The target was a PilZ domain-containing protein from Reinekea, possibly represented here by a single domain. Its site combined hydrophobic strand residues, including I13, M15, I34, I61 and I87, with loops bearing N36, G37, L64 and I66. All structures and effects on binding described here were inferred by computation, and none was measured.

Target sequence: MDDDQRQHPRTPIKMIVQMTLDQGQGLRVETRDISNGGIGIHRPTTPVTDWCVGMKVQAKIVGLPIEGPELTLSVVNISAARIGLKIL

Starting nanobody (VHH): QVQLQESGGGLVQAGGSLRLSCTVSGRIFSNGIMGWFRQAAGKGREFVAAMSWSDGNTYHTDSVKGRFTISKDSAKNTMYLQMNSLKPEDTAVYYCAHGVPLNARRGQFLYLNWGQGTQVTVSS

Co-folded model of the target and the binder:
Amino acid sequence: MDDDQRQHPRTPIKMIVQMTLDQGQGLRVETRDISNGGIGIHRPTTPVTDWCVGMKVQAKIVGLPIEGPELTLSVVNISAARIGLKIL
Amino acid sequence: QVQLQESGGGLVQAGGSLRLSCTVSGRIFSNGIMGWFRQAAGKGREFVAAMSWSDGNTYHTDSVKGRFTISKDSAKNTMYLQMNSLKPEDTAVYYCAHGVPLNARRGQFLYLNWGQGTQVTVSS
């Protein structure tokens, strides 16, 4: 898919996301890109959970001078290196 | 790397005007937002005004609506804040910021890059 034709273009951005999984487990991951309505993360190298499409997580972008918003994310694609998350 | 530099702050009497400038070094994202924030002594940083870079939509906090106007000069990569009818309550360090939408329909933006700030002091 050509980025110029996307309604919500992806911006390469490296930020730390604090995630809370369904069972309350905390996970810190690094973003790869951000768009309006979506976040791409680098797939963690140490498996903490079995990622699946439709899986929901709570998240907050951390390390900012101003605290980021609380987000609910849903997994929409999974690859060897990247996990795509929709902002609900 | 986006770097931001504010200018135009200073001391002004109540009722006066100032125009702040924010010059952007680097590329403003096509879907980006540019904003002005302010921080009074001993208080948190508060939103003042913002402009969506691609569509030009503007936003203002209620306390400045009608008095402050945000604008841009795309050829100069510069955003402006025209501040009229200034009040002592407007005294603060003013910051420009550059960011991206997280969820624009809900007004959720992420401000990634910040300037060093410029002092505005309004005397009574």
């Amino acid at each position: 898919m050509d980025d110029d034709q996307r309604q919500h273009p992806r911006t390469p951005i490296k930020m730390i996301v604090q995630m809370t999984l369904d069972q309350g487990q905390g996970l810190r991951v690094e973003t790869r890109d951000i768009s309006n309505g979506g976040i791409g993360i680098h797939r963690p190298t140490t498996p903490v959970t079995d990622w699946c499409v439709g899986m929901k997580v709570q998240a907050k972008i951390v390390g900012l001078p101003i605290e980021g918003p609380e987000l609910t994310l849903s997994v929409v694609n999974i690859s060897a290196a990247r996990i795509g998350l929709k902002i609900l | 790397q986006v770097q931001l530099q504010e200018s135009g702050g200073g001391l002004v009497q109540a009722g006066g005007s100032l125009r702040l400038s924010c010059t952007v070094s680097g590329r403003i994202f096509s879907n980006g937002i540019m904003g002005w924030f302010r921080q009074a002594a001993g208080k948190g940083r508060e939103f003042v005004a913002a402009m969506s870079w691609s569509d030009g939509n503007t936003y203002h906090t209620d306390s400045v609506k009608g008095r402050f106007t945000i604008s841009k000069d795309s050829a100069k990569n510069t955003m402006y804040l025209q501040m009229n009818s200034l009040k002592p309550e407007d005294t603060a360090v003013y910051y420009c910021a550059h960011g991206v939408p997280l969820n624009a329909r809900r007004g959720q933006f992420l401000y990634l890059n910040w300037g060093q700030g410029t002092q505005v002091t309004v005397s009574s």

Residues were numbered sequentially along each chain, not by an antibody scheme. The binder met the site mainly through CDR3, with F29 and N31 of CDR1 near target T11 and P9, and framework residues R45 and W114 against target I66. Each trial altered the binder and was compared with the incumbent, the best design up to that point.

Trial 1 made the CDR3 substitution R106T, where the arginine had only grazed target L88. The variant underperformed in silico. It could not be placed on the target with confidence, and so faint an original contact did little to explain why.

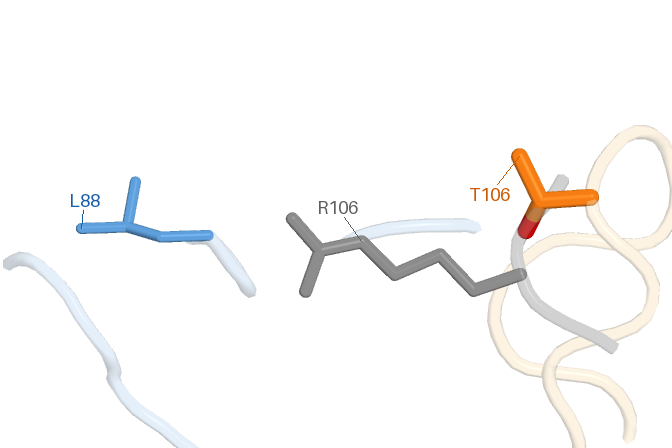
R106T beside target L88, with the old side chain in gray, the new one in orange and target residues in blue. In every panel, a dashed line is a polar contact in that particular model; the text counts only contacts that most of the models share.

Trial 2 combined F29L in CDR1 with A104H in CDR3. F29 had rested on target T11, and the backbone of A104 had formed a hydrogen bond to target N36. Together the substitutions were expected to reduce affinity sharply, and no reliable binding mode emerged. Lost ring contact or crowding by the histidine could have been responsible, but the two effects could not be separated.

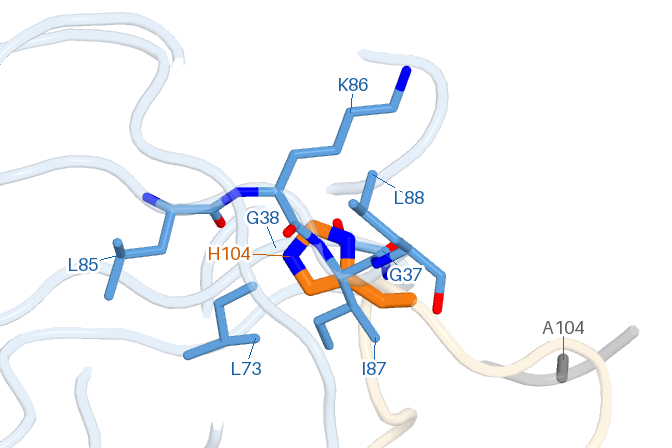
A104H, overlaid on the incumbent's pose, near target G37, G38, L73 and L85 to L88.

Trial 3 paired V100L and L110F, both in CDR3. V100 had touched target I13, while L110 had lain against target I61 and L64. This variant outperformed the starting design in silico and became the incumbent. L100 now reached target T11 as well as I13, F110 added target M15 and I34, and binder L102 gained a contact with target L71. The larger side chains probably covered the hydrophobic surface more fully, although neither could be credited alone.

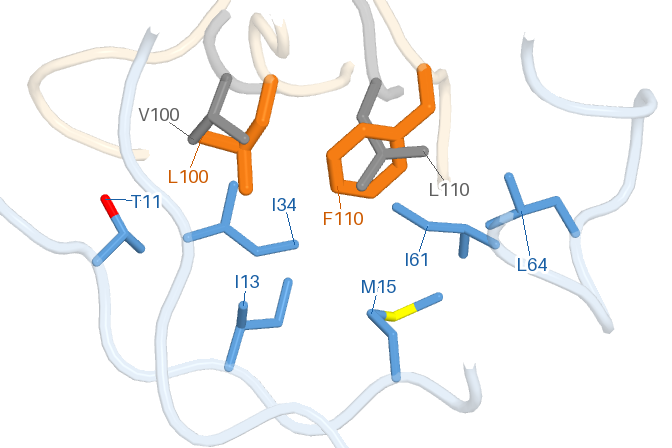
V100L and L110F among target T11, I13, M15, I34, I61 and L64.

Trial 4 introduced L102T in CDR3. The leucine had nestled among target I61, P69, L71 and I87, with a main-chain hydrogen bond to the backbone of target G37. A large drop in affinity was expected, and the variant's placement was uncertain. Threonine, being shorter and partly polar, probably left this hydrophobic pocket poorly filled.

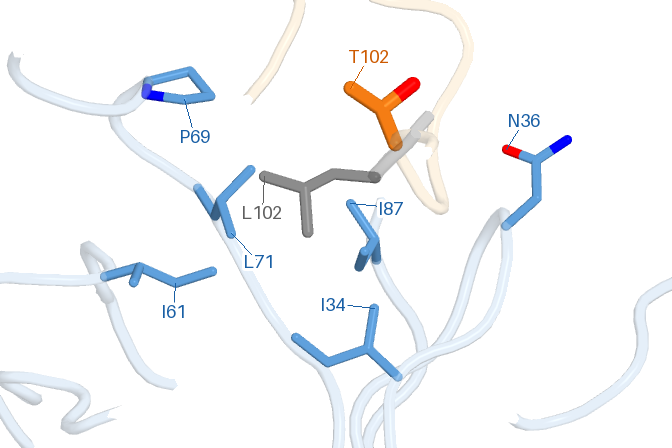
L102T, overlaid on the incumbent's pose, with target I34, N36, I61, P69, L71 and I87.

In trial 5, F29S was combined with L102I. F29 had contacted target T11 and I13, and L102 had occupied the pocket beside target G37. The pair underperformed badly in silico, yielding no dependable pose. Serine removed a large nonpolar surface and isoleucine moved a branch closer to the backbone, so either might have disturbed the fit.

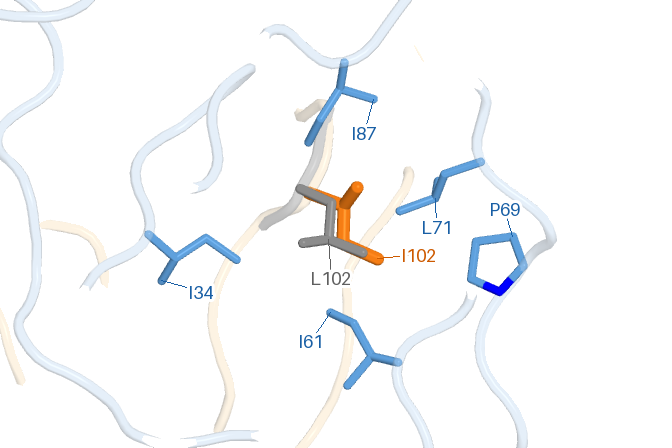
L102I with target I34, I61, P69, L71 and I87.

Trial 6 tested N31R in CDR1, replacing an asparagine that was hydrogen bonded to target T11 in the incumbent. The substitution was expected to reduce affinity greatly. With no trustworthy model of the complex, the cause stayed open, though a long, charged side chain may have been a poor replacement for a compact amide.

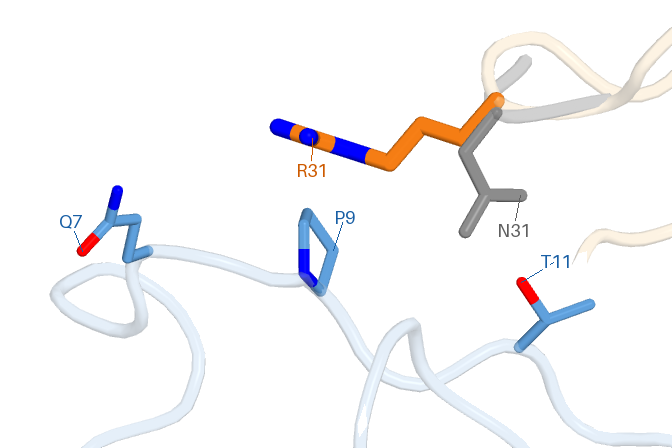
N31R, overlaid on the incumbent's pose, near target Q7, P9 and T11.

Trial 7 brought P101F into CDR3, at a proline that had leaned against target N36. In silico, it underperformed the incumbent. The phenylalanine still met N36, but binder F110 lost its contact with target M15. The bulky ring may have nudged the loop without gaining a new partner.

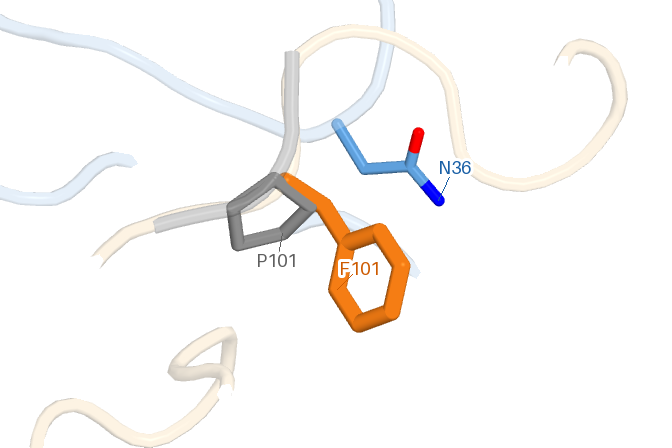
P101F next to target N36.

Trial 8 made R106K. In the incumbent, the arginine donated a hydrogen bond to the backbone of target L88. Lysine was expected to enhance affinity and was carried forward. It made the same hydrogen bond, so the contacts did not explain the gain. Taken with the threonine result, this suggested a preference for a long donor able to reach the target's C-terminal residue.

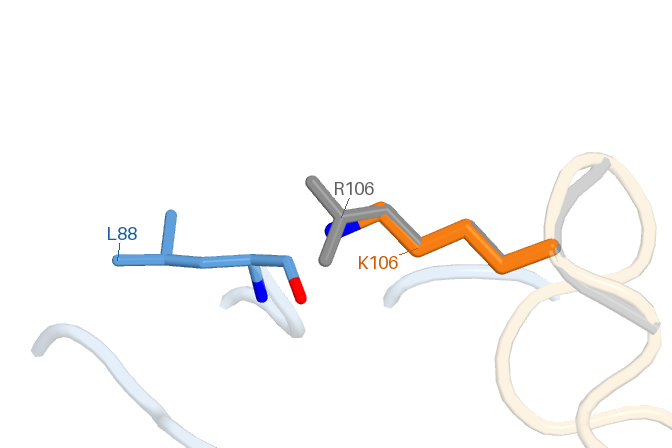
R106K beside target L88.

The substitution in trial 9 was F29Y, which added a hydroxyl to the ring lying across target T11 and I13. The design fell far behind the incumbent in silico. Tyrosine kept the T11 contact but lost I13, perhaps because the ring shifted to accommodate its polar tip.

· · · ·

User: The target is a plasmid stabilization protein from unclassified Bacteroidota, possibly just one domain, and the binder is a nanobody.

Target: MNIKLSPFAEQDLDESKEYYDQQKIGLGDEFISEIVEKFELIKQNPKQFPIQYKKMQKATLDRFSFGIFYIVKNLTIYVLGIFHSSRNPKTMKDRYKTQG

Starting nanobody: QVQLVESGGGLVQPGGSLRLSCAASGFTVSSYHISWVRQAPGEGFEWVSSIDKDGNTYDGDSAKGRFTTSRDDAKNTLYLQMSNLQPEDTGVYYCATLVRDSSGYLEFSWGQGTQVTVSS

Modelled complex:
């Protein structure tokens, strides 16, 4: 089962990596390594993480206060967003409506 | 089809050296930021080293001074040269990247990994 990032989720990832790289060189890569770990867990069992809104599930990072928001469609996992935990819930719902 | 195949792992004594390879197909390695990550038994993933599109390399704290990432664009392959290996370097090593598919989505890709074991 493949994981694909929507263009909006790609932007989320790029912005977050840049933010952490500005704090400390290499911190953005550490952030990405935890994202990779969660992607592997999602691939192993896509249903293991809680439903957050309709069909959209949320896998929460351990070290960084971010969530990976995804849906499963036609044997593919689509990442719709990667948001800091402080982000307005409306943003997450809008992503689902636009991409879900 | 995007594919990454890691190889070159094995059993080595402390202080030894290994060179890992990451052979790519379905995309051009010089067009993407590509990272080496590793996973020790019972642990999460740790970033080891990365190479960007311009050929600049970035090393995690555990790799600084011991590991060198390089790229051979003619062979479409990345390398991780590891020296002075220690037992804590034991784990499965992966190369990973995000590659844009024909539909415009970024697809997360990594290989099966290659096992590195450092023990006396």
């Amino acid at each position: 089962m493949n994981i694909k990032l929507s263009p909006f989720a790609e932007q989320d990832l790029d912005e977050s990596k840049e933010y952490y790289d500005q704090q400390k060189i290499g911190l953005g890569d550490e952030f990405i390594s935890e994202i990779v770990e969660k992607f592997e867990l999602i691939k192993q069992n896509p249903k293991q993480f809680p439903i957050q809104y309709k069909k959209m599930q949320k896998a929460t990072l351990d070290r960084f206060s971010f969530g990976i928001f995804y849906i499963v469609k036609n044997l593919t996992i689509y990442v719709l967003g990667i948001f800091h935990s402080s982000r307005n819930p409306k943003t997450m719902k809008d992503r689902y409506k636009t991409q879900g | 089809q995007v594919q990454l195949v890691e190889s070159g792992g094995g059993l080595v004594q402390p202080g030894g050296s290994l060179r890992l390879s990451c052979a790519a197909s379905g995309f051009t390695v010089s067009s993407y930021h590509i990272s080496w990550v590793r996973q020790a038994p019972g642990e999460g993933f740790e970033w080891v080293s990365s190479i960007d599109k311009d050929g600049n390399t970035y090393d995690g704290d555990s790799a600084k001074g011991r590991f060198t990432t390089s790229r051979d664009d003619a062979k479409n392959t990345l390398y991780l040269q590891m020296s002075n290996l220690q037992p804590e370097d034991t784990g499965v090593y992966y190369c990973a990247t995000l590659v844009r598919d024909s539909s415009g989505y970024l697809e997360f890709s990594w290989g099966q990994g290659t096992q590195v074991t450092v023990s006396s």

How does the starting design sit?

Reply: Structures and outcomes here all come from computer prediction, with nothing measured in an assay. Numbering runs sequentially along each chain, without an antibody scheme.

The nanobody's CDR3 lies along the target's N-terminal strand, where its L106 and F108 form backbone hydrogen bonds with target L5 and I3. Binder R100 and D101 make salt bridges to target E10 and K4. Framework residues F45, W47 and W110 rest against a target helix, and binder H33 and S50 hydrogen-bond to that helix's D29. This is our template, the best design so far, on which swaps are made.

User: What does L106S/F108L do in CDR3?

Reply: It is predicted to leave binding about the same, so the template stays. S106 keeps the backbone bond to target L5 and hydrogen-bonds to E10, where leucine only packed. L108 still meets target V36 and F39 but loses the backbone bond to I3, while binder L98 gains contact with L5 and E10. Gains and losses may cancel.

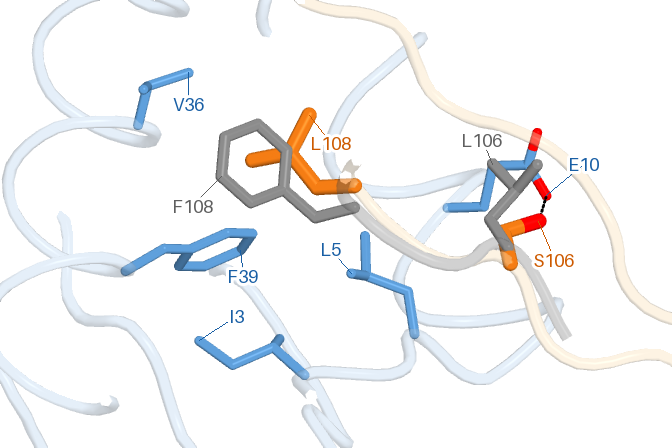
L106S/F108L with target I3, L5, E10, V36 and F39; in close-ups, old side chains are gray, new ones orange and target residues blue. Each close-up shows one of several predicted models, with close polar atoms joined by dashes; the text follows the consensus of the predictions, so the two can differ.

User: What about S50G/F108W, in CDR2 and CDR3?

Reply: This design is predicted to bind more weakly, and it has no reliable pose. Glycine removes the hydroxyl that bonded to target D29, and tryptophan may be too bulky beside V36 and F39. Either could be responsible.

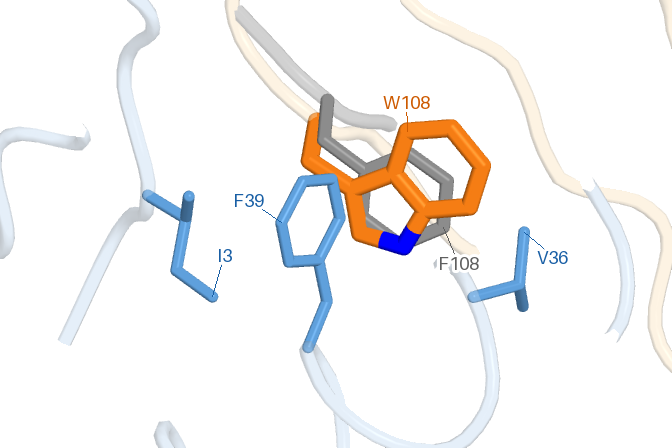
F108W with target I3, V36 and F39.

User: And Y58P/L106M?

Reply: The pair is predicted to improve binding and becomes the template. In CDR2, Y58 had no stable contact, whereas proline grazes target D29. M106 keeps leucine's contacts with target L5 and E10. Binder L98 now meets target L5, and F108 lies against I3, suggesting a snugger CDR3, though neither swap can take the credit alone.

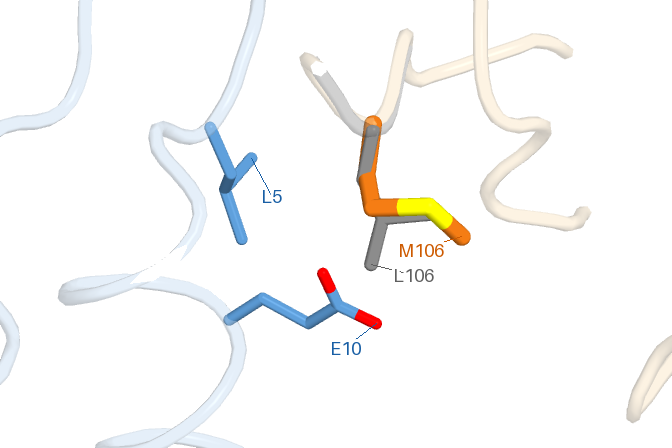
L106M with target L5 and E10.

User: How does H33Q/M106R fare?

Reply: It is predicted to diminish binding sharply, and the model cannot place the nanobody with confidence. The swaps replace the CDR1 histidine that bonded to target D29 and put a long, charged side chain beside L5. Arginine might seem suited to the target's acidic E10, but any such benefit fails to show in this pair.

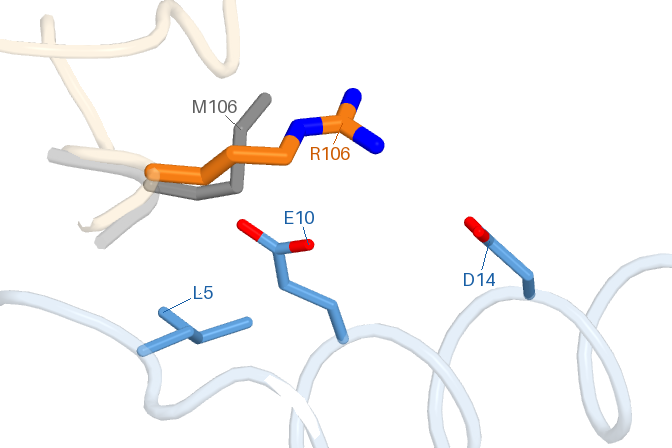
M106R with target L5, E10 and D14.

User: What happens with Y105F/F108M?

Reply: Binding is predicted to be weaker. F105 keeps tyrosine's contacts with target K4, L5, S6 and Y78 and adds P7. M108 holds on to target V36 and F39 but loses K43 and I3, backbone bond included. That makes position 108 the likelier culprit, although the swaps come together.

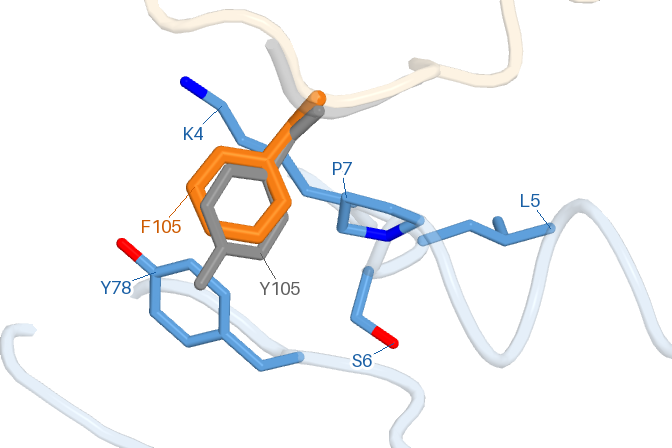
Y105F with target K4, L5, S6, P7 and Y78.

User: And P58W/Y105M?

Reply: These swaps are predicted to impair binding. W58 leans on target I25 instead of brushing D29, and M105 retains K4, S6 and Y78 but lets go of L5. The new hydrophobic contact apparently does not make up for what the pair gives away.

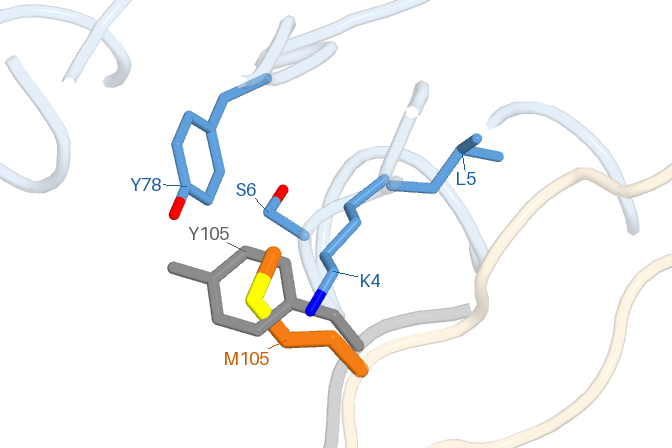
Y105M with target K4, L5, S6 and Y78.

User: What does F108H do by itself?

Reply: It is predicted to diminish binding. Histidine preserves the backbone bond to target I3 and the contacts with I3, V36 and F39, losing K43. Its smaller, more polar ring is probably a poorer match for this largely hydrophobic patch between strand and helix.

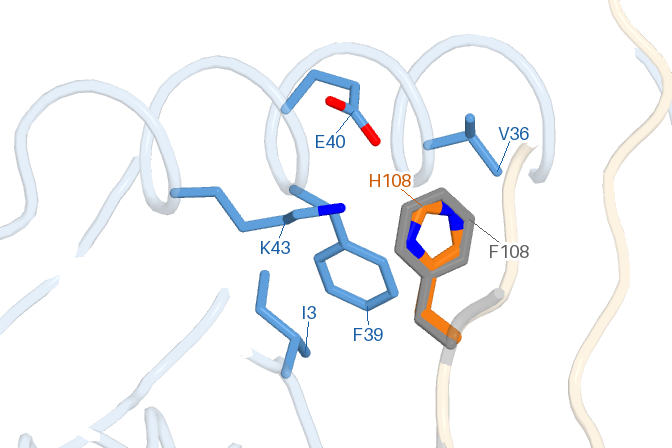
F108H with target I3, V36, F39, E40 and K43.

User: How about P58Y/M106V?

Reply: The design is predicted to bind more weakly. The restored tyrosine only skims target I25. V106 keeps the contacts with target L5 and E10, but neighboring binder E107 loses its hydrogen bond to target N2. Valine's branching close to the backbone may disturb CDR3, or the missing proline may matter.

· · · ·

▶ _WHAT IS REQUIRED_
The copy should hold only the lines from the one with "User: What does L106S/F108L do in CDR3?" through the one with "User: And Y58P/L106M?", exactly as they stand above. Leave out the pictures.

▶ _RESPONSE BOX_
User: What does L106S/F108L do in CDR3?

Reply: It is predicted to leave binding about the same, so the template stays. S106 keeps the backbone bond to target L5 and hydrogen-bonds to E10, where leucine only packed. L108 still meets target V36 and F39 but loses the backbone bond to I3, while binder L98 gains contact with L5 and E10. Gains and losses may cancel.

L106S/F108L with target I3, L5, E10, V36 and F39; in close-ups, old side chains are gray, new ones orange and target residues blue. Each close-up shows one of several predicted models, with close polar atoms joined by dashes; the text follows the consensus of the predictions, so the two can differ.

User: What about S50G/F108W, in CDR2 and CDR3?

Reply: This design is predicted to bind more weakly, and it has no reliable pose. Glycine removes the hydroxyl that bonded to target D29, and tryptophan may be too bulky beside V36 and F39. Either could be responsible.

F108W with target I3, V36 and F39.

User: And Y58P/L106M?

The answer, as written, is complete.